= Task directions =
Go to the line with "Binder F16Y with target P81 and A82." in the material below and copy from there through the line with "Binder D52W with target D14, R16 and Q17.", exactly. Pictures are not copied.
*** Opening Dataset entries ***
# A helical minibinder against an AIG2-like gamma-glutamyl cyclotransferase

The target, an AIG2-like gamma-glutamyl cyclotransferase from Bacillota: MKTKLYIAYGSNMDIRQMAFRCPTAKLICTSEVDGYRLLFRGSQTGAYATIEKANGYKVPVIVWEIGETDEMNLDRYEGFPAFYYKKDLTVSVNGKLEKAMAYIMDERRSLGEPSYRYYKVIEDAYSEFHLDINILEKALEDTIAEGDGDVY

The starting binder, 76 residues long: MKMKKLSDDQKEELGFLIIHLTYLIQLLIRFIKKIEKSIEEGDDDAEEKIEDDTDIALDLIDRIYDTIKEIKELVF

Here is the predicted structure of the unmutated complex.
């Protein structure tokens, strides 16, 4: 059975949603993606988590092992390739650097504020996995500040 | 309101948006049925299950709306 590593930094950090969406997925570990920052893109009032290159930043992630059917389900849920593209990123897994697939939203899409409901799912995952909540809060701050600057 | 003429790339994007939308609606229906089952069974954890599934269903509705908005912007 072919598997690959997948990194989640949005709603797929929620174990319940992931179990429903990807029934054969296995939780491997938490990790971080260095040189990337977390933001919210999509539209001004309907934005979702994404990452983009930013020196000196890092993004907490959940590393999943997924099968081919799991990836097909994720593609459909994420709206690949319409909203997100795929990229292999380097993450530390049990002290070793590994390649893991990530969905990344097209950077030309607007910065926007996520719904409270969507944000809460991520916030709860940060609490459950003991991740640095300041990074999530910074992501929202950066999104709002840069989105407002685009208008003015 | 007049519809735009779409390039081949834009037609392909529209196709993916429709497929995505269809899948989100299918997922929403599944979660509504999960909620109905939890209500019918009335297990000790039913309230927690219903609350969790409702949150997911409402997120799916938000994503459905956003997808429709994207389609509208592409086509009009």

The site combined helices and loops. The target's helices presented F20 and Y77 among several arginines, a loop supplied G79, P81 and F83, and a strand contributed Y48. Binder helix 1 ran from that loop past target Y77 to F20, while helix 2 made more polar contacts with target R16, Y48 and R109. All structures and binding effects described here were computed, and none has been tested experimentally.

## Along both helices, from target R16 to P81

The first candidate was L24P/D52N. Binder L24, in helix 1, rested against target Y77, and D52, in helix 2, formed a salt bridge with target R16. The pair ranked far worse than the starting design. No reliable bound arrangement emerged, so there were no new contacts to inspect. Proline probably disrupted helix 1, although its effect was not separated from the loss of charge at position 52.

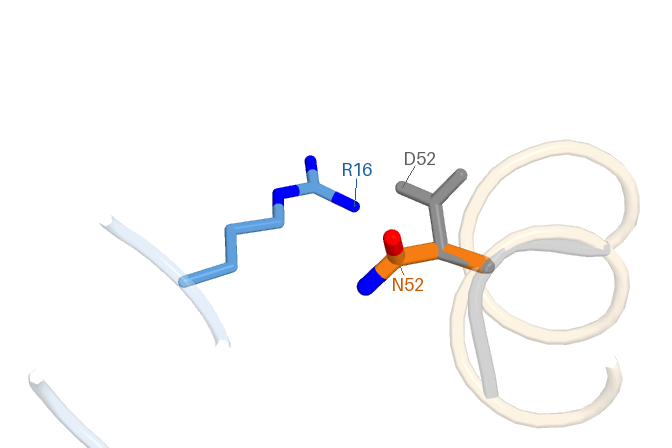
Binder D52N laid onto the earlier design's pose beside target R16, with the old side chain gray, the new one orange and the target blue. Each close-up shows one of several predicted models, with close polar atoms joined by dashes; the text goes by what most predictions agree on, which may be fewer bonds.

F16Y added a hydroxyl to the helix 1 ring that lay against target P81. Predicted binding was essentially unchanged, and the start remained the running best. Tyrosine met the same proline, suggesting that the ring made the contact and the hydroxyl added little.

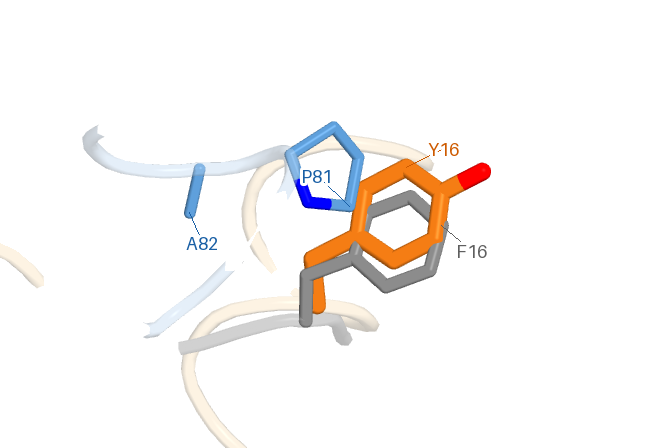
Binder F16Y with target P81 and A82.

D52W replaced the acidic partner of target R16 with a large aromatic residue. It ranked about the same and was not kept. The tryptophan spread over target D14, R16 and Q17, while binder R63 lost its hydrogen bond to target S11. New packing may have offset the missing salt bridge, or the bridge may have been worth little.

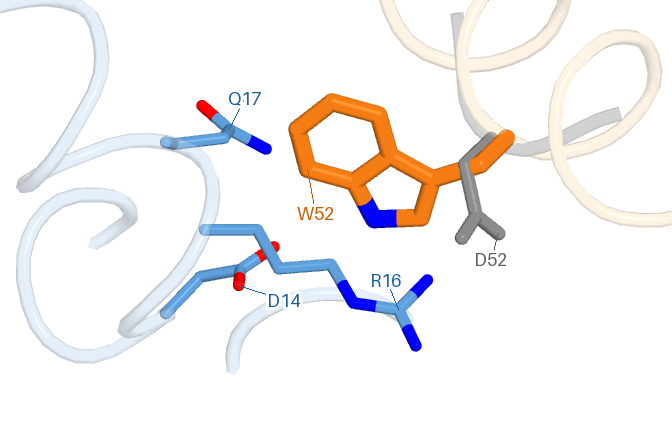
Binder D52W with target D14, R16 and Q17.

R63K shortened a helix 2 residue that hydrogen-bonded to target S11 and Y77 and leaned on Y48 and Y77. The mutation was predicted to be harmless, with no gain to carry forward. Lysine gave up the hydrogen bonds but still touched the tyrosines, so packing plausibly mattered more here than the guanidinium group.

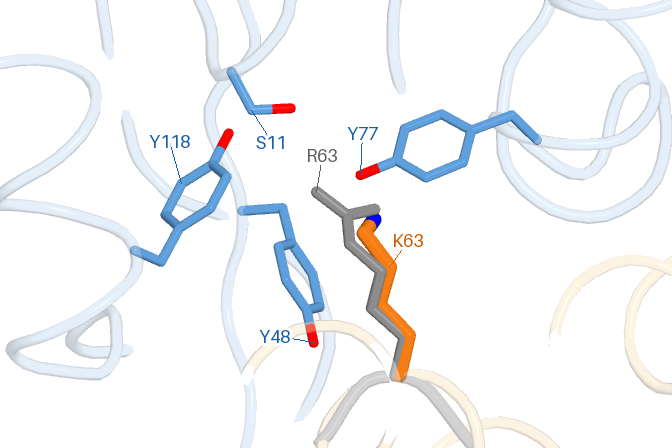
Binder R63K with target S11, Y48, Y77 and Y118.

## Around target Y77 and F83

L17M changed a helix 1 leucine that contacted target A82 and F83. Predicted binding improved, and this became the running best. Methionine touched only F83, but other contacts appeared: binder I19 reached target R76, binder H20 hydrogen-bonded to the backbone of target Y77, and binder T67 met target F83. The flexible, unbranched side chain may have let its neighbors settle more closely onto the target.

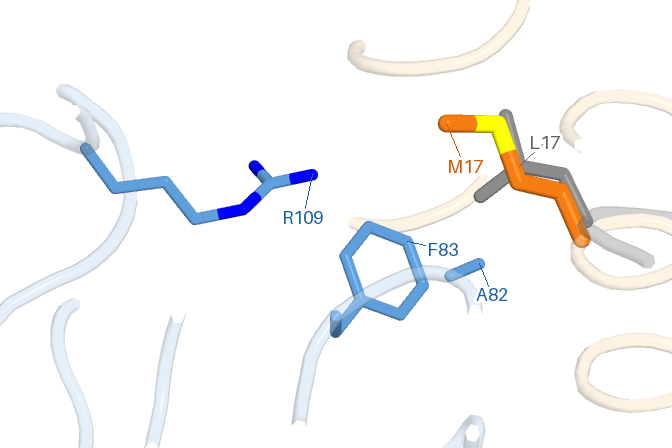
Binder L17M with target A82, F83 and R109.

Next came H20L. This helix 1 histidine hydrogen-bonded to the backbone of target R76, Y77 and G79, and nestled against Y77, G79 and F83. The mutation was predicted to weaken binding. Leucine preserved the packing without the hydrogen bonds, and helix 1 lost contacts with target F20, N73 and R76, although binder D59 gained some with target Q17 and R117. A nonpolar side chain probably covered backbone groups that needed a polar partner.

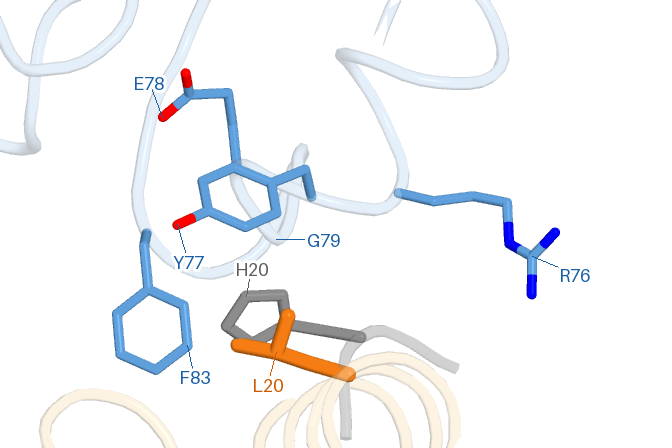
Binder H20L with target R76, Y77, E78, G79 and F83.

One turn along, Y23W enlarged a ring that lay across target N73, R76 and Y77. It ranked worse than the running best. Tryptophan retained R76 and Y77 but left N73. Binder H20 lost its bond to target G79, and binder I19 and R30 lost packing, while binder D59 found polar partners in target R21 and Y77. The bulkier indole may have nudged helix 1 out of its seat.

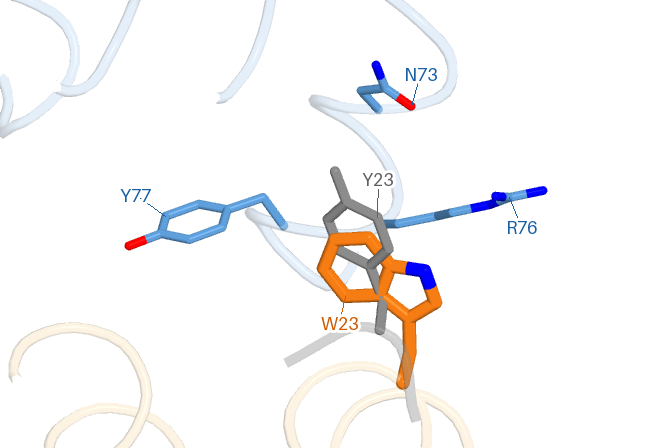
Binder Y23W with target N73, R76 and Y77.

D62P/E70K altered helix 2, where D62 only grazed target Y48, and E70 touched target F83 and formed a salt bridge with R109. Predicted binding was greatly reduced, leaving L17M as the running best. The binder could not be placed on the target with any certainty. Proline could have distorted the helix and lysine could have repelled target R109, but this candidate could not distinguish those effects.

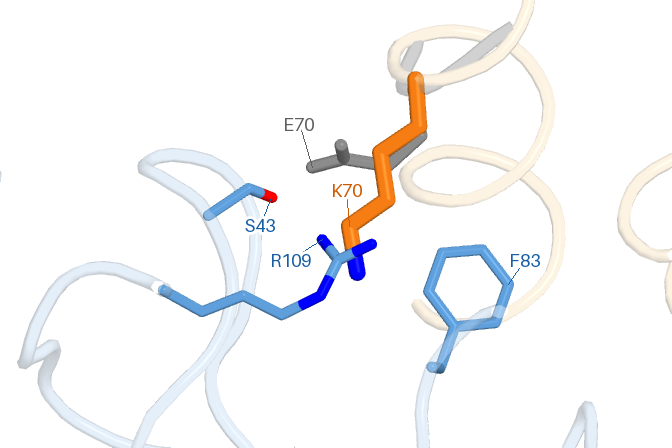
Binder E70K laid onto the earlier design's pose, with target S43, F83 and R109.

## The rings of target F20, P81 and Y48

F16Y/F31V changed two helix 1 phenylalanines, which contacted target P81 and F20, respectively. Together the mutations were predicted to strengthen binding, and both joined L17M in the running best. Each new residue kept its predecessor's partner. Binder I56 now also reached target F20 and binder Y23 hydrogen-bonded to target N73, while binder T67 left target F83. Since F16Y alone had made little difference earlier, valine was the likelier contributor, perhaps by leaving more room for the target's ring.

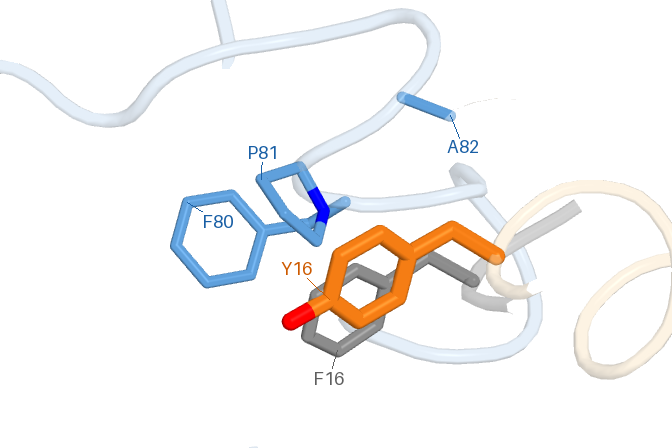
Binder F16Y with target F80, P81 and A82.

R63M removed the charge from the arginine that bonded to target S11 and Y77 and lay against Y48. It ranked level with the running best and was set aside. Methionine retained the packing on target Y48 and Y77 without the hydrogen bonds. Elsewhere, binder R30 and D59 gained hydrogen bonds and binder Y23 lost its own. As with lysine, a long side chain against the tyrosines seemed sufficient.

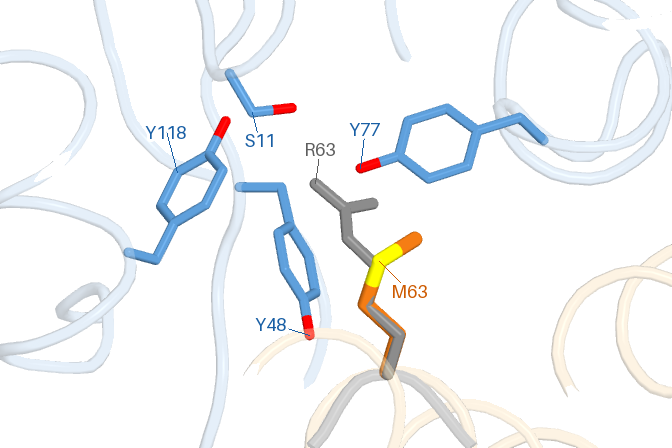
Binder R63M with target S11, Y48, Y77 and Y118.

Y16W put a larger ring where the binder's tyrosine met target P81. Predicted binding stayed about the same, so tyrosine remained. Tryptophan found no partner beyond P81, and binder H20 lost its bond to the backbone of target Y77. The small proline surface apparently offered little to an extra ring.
*** Closing Dataset entries ***
= Exercise response =
Binder F16Y with target P81 and A82.

D52W replaced the acidic partner of target R16 with a large aromatic residue. It ranked about the same and was not kept. The tryptophan spread over target D14, R16 and Q17, while binder R63 lost its hydrogen bond to target S11. New packing may have offset the missing salt bridge, or the bridge may have been worth little.

Binder D52W with target D14, R16 and Q17.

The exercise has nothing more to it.